Według medialnych doniesień ONZ miała zakazać swoim pracownikom używania takich słów, jak "wojna", czy "inwazja" na określenie rosyjskiego najazdu na Ukrainę. Rzecznik ONZ stanowczo temu zaprzecza.

"To nieprawda, że pracowników poinstruowano, aby nie używali słów takich jak 'wojna' i 'inwazja' do opisania tej sytuacji" - przekazał rzecznik ONZ Stefan Dujarric na Twitterze, cytowany przez Ukrinform. 
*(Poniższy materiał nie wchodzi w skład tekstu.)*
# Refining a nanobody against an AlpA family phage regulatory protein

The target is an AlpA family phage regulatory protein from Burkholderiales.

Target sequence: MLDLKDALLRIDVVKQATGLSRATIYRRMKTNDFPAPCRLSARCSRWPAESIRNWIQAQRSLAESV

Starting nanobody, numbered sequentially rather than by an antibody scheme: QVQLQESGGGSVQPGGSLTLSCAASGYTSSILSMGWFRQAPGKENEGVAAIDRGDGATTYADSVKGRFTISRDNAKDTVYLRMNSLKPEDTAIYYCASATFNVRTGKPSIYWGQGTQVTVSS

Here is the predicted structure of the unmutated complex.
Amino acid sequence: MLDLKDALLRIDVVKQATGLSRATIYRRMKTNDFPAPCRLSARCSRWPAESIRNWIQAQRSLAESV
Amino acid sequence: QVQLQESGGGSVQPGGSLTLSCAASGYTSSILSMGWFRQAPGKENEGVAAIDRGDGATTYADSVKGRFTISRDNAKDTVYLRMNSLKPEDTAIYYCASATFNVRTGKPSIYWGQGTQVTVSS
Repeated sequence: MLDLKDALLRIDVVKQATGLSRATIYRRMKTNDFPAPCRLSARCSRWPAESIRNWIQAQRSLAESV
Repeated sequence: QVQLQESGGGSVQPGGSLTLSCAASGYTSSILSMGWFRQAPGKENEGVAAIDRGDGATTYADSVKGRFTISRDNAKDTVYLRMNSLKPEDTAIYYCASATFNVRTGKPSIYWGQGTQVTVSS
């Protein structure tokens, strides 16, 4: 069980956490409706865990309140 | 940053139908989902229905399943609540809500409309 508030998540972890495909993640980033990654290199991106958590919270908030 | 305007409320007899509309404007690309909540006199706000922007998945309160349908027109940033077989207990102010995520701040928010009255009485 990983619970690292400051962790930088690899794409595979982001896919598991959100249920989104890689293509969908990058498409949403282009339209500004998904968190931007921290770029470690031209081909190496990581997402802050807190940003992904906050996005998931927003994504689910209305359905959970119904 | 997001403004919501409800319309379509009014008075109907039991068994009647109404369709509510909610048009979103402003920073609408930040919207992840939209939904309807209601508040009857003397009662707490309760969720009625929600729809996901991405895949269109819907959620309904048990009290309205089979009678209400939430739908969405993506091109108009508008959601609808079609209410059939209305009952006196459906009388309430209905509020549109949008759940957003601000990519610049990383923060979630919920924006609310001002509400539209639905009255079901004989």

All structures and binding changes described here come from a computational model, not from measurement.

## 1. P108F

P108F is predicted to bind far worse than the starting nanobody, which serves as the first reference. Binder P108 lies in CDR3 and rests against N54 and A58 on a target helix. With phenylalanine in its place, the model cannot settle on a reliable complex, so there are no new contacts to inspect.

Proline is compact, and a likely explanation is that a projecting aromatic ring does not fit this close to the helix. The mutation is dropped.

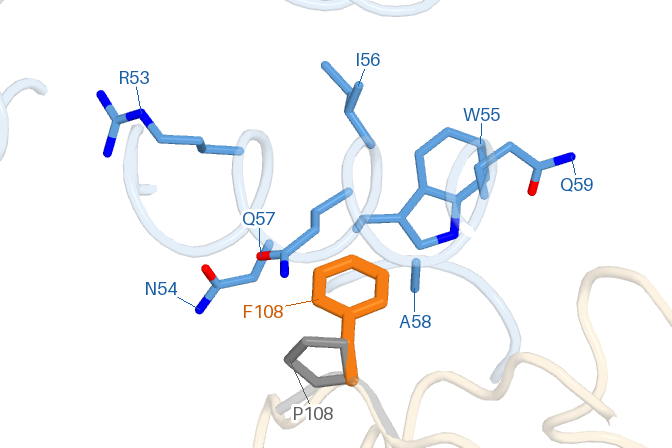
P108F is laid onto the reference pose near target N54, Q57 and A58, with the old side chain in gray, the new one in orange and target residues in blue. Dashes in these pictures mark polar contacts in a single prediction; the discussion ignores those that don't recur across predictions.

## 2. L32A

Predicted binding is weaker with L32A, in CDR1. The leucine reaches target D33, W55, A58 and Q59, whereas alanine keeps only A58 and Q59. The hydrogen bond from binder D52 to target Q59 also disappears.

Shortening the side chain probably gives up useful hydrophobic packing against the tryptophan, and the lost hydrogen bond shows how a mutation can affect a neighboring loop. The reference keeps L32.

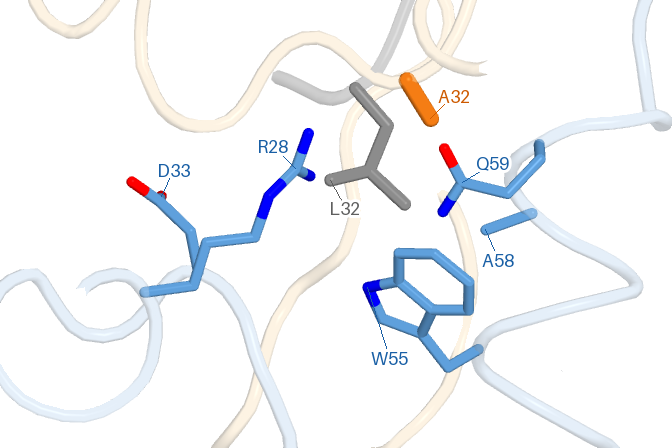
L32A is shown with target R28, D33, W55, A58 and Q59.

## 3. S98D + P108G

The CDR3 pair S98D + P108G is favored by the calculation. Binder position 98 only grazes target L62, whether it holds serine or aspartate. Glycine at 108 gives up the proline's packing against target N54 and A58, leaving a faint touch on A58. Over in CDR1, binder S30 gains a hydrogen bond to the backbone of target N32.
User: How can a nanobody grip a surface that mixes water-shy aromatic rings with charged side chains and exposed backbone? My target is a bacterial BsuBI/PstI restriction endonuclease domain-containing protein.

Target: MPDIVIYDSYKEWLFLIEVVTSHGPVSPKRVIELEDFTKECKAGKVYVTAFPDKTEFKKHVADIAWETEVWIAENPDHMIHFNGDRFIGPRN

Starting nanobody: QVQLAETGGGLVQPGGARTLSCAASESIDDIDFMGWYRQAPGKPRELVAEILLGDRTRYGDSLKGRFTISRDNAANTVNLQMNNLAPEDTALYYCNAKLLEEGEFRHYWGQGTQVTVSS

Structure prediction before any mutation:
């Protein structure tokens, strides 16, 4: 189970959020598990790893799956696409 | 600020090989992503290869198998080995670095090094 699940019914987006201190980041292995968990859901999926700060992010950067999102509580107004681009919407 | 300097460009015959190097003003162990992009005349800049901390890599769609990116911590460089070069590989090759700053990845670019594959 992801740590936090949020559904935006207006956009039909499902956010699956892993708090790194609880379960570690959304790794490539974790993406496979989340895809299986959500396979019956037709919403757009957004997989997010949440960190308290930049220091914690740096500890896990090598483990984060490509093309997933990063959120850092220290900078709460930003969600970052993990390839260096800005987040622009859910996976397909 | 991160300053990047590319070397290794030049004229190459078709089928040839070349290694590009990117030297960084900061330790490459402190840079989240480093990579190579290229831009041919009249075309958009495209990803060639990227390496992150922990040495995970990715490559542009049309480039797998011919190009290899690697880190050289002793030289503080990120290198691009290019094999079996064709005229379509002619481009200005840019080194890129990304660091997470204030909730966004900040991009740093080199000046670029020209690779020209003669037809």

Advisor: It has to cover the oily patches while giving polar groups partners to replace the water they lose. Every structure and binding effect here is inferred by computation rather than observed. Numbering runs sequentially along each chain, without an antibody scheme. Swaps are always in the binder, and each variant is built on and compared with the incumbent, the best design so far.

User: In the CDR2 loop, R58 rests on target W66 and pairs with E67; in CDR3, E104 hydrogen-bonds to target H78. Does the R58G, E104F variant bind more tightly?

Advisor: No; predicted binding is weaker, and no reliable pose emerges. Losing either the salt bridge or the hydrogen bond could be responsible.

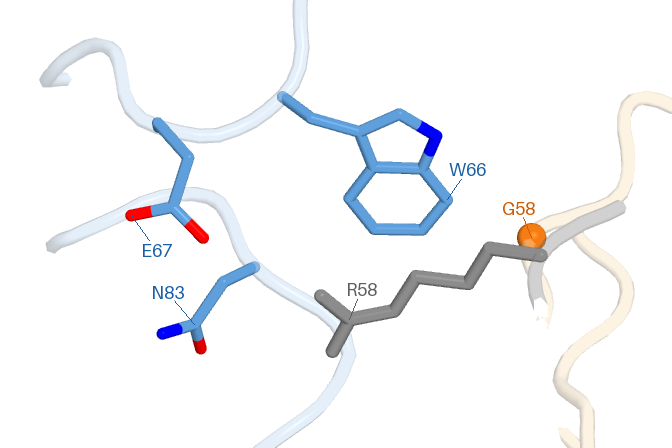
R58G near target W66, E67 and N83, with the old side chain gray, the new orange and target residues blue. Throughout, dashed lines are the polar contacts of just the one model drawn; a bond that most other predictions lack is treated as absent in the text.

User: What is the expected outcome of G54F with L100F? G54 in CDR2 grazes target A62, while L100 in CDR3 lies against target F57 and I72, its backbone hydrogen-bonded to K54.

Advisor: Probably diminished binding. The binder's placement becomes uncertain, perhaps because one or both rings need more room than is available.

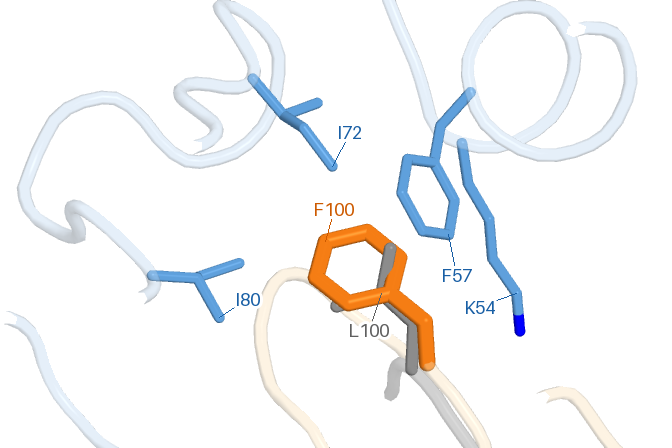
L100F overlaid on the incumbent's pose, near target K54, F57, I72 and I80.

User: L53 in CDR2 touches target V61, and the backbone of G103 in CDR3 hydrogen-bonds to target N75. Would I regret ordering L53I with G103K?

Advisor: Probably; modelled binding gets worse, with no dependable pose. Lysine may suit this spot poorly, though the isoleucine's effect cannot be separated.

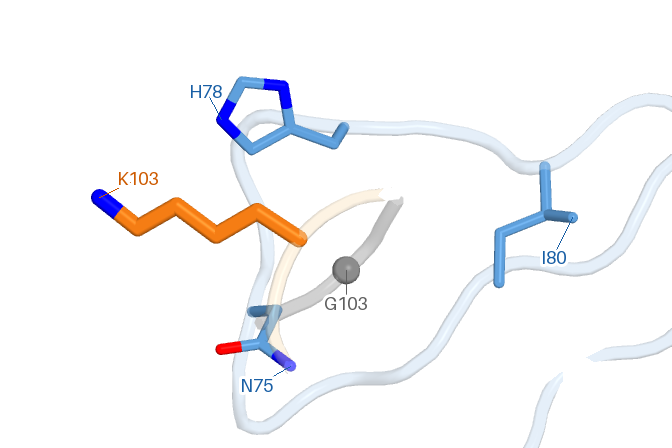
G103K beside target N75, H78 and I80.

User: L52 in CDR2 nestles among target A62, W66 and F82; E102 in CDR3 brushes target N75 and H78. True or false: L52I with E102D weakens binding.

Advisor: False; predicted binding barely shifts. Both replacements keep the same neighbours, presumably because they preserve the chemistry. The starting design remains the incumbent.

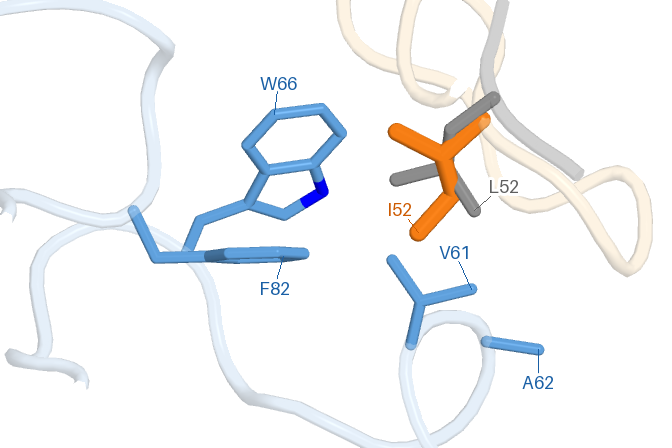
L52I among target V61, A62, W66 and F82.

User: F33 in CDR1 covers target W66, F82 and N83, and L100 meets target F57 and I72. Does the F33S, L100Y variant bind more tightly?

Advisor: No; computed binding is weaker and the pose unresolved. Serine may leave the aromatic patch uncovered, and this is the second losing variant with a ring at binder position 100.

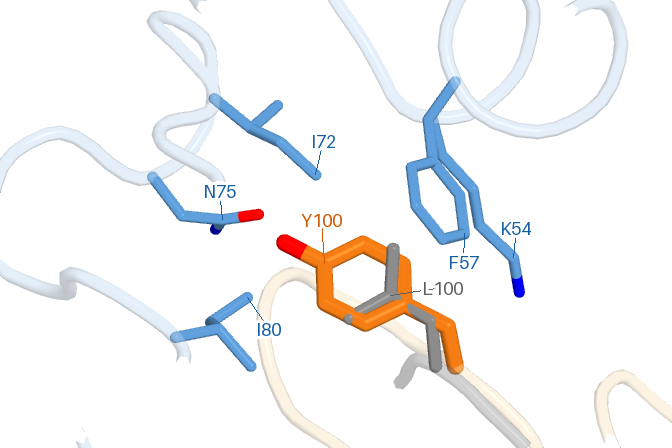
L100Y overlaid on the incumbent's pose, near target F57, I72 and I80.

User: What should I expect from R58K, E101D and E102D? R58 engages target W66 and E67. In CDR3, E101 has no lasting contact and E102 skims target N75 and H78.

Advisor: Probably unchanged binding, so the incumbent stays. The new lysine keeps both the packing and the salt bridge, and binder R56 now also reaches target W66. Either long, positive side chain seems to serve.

Przypomniał przy tym, że w poniedziałek zastępca sekretarza generalnego ONZ ds. politycznych Rosemary DiCarlo napisała na Twitterze: "Po prawie dwóch tygodniach staje się boleśnie jasne, że po inwazji Rosji na Ukrainę najbardziej cierpią cywile - są zabici, ranni, wysiedleni. Ta wojna nie ma sensu. Jesteśmy gotowi wesprzeć wszelkie wysiłki w negocjacjach, aby zakończyć rozlew krwi".

Reklama

Dujarric zaznacza też, że we wtorek strona internetowa ONZ zamieściła duży materiał, zatytułowany "Wojna na Ukrainie stała się apokaliptyczna", w którym organizacje humanitarne wzywają do bezpiecznego dostępu do cywilnych obiektów na Ukrainie.

Media: pracownicy ONZ mieli nazywać wojnę konfliktem

We wtorek na swojej stronie internetowej irlandzki dziennik "Irish Times" podał, że ONZ miała zakazać swoim pracownikom w rozesłanym w poniedziałek mailu używania takich słów, jak "wojna", czy "inwazja" na określenie rosyjskiego najazdu na Ukrainę

Zamiast wspomnianych określeń, pracownicy powinni - zgodnie z zaleceniami - stosować takie wyrazy jak: "konflikt" czy "ofensywa militarna".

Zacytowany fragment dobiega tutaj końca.